* What you should do
Filter these entries, keeping only lines that hold the word "grazes".

Items from a data source
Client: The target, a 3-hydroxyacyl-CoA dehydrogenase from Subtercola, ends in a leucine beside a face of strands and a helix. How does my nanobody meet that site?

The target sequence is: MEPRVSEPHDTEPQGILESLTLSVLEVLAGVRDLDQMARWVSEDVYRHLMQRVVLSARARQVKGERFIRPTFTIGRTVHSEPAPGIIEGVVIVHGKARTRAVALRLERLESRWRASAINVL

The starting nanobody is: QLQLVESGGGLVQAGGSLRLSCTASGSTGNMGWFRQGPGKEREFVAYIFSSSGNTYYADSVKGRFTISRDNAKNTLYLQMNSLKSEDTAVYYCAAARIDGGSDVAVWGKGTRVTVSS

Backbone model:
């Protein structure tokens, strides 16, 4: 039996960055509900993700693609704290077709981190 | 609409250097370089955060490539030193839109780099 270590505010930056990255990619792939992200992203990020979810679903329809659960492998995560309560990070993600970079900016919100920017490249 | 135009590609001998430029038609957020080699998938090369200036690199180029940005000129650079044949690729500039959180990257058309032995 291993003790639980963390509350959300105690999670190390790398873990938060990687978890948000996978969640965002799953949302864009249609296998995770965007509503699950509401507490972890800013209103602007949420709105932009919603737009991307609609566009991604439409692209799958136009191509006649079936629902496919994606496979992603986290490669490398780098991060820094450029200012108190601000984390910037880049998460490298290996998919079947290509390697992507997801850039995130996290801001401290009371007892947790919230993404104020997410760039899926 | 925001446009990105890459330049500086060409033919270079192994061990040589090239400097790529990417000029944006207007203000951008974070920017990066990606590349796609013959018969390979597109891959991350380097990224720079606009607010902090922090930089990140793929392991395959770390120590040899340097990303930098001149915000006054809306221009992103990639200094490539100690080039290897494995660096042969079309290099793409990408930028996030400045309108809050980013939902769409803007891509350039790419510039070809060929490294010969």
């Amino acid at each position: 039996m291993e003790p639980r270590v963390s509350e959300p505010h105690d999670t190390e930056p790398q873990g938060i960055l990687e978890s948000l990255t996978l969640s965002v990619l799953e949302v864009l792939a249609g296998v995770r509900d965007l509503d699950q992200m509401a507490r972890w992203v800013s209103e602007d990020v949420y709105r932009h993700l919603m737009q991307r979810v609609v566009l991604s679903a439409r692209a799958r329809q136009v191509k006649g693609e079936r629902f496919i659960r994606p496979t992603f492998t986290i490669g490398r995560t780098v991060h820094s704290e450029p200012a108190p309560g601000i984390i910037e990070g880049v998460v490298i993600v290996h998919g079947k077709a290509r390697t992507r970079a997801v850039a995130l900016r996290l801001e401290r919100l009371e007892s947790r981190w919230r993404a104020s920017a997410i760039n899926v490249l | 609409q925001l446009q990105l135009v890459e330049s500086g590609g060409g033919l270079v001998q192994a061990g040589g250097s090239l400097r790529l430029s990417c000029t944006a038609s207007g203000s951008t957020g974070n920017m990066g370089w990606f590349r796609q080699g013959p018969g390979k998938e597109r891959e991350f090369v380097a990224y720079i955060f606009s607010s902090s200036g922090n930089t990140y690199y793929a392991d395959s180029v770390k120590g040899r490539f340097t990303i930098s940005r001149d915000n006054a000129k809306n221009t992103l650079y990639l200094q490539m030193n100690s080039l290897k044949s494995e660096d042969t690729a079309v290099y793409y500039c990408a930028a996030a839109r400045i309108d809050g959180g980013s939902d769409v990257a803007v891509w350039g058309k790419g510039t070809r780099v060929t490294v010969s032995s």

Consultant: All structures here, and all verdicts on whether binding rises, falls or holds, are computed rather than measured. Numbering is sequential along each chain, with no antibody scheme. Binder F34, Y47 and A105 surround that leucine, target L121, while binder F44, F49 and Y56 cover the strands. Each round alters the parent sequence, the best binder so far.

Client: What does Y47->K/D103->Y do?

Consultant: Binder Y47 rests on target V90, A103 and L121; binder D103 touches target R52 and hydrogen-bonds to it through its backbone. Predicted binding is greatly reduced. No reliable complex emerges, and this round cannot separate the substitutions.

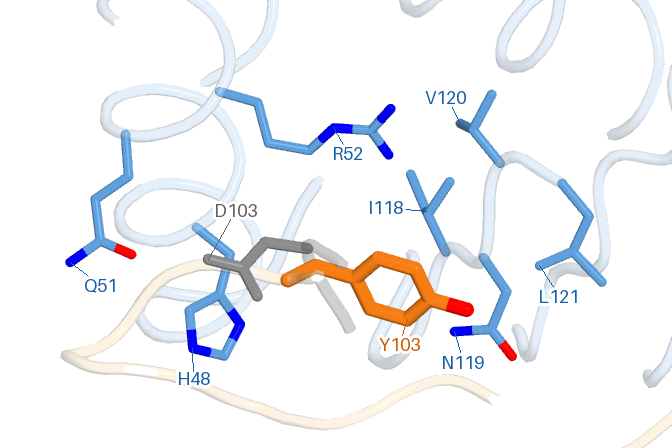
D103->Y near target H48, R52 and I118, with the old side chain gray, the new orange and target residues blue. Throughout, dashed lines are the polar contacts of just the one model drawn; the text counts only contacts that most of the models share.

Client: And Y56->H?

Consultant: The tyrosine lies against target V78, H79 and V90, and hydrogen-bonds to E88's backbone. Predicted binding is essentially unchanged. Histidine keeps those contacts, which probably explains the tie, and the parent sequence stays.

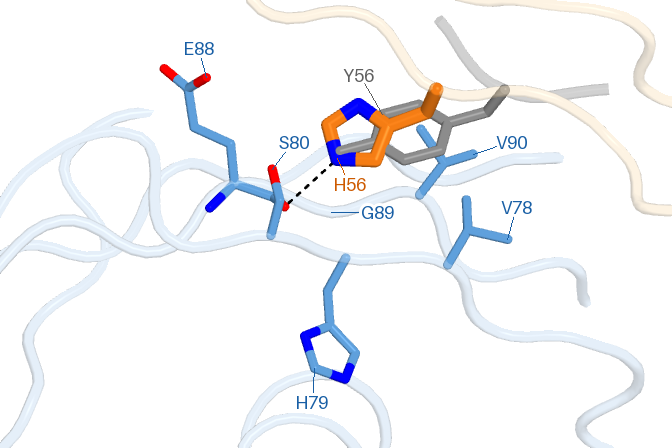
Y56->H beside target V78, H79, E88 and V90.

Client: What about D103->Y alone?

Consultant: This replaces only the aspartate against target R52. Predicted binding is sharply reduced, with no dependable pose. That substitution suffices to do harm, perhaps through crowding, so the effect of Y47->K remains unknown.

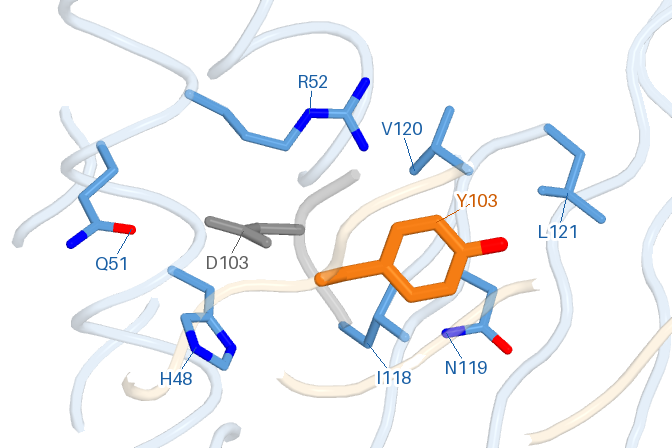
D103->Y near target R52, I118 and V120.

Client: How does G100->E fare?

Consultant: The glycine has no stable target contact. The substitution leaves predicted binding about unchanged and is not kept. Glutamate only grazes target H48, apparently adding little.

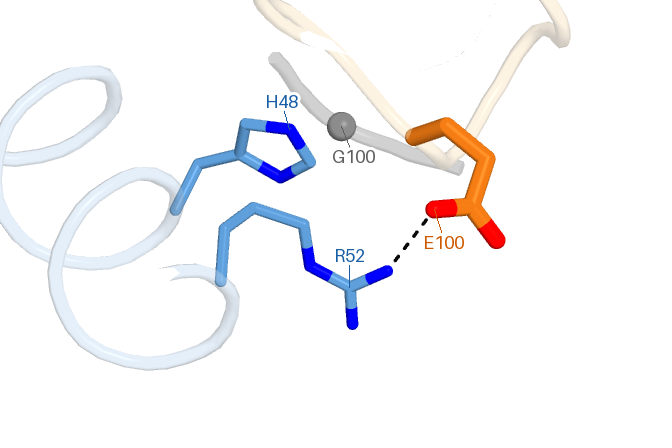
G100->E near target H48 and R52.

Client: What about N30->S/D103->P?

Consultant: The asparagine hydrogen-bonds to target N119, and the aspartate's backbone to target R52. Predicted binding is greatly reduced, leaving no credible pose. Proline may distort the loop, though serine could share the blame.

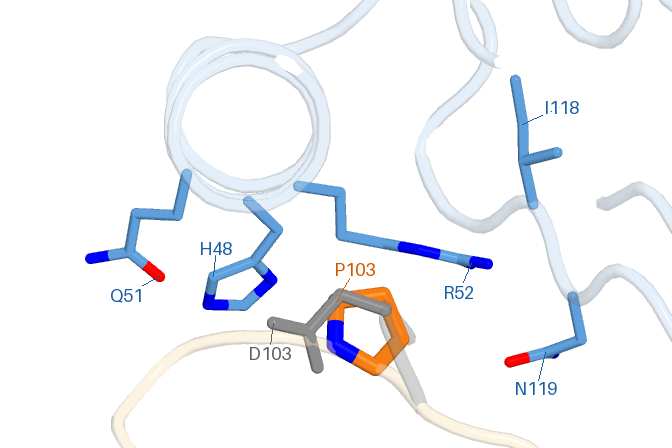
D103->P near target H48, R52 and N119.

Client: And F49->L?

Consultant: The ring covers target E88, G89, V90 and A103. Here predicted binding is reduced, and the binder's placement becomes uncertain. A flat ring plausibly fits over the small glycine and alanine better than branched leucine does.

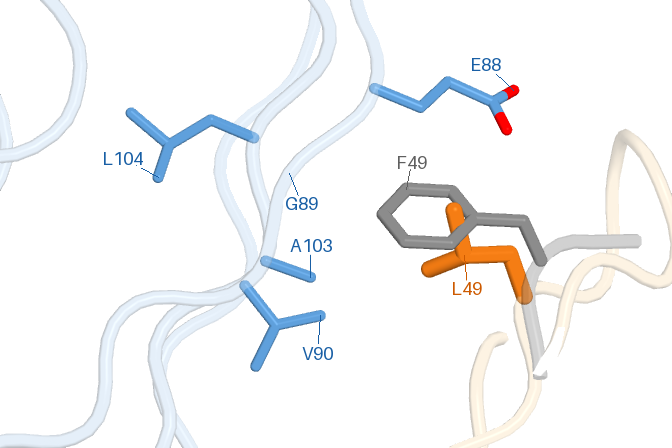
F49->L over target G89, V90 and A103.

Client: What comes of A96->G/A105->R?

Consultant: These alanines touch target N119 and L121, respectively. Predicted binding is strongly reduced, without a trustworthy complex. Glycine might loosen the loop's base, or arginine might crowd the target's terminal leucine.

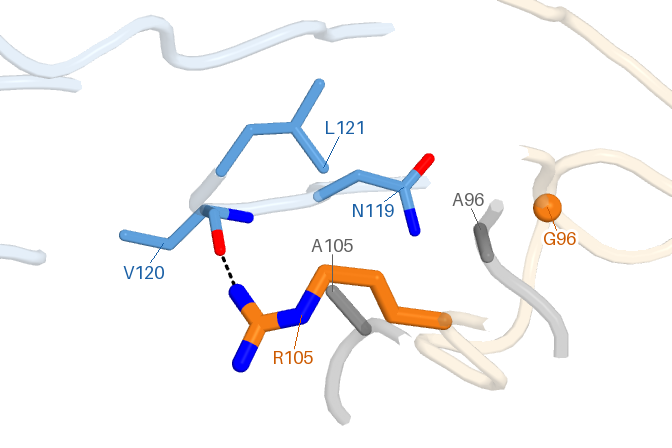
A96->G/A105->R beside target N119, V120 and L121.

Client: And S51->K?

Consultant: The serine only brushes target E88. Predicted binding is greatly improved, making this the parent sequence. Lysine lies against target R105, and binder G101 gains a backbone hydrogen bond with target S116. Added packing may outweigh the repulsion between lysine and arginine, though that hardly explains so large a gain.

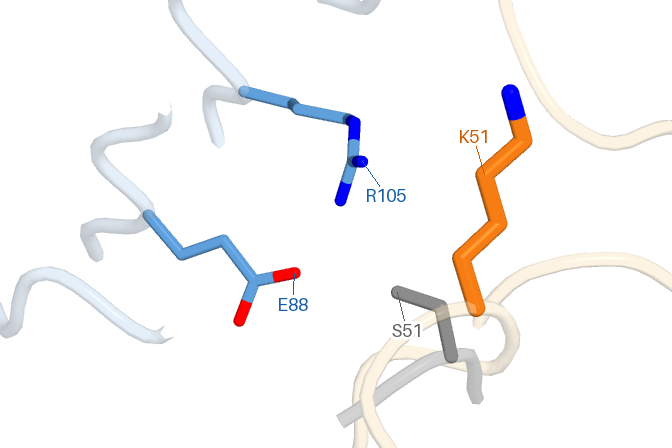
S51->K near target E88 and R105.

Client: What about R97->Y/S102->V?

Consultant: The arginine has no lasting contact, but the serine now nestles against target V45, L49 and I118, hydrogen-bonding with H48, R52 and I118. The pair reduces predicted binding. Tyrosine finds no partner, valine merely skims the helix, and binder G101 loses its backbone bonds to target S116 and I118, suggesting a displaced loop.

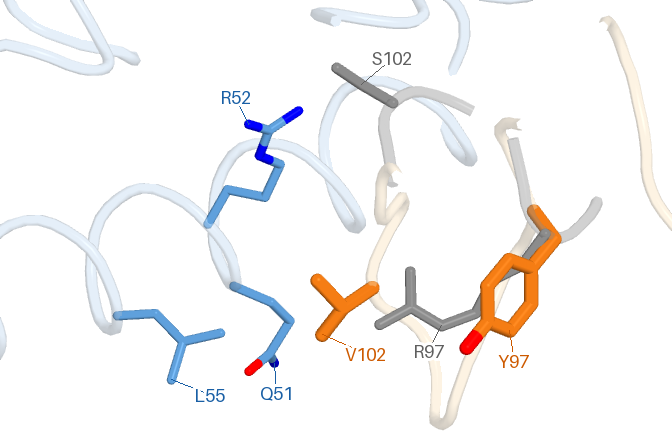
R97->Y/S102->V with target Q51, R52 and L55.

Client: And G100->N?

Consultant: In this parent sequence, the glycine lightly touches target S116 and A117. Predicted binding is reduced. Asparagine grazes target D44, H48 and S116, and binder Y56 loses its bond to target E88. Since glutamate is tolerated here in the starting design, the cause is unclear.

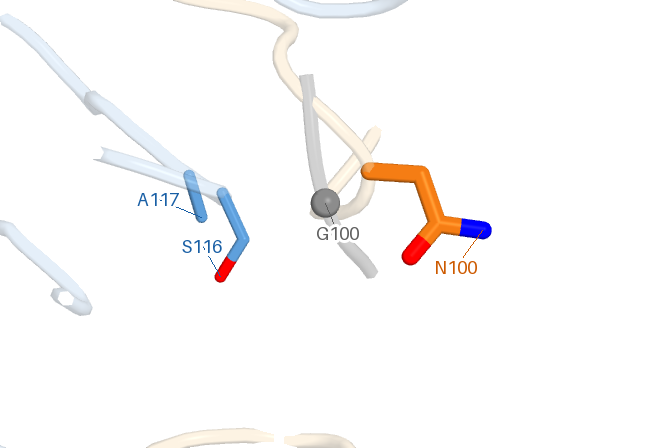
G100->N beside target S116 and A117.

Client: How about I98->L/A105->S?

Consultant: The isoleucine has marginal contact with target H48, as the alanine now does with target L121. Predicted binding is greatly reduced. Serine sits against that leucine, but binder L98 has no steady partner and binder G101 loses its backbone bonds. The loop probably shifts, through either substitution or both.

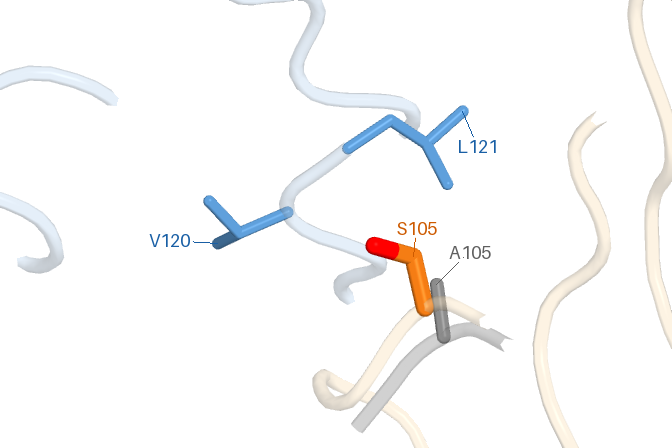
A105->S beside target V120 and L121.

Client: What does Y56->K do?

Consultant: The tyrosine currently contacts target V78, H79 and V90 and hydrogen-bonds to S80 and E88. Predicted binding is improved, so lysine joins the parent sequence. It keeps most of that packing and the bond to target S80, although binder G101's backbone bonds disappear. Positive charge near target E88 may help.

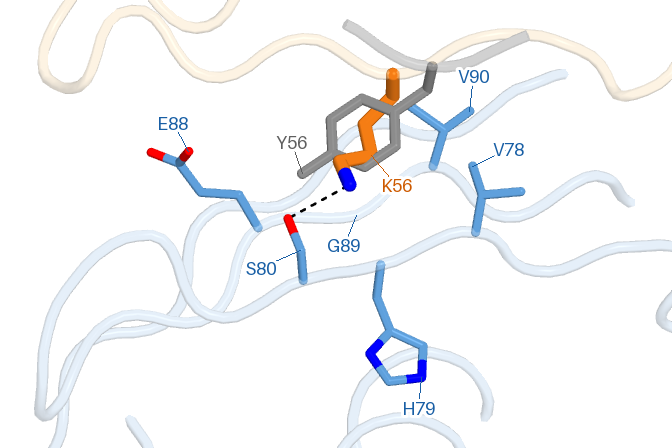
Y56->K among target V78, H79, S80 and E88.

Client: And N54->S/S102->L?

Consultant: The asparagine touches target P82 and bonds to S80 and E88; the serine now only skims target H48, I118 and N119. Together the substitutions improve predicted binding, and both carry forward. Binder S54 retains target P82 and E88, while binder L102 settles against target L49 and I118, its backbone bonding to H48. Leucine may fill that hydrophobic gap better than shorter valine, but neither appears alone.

* Solution below
Consultant: The glycine has no stable target contact. The substitution leaves predicted binding about unchanged and is not kept. Glutamate only grazes target H48, apparently adding little.
Consultant: In this parent sequence, the glycine lightly touches target S116 and A117. Predicted binding is reduced. Asparagine grazes target D44, H48 and S116, and binder Y56 loses its bond to target E88. Since glutamate is tolerated here in the starting design, the cause is unclear.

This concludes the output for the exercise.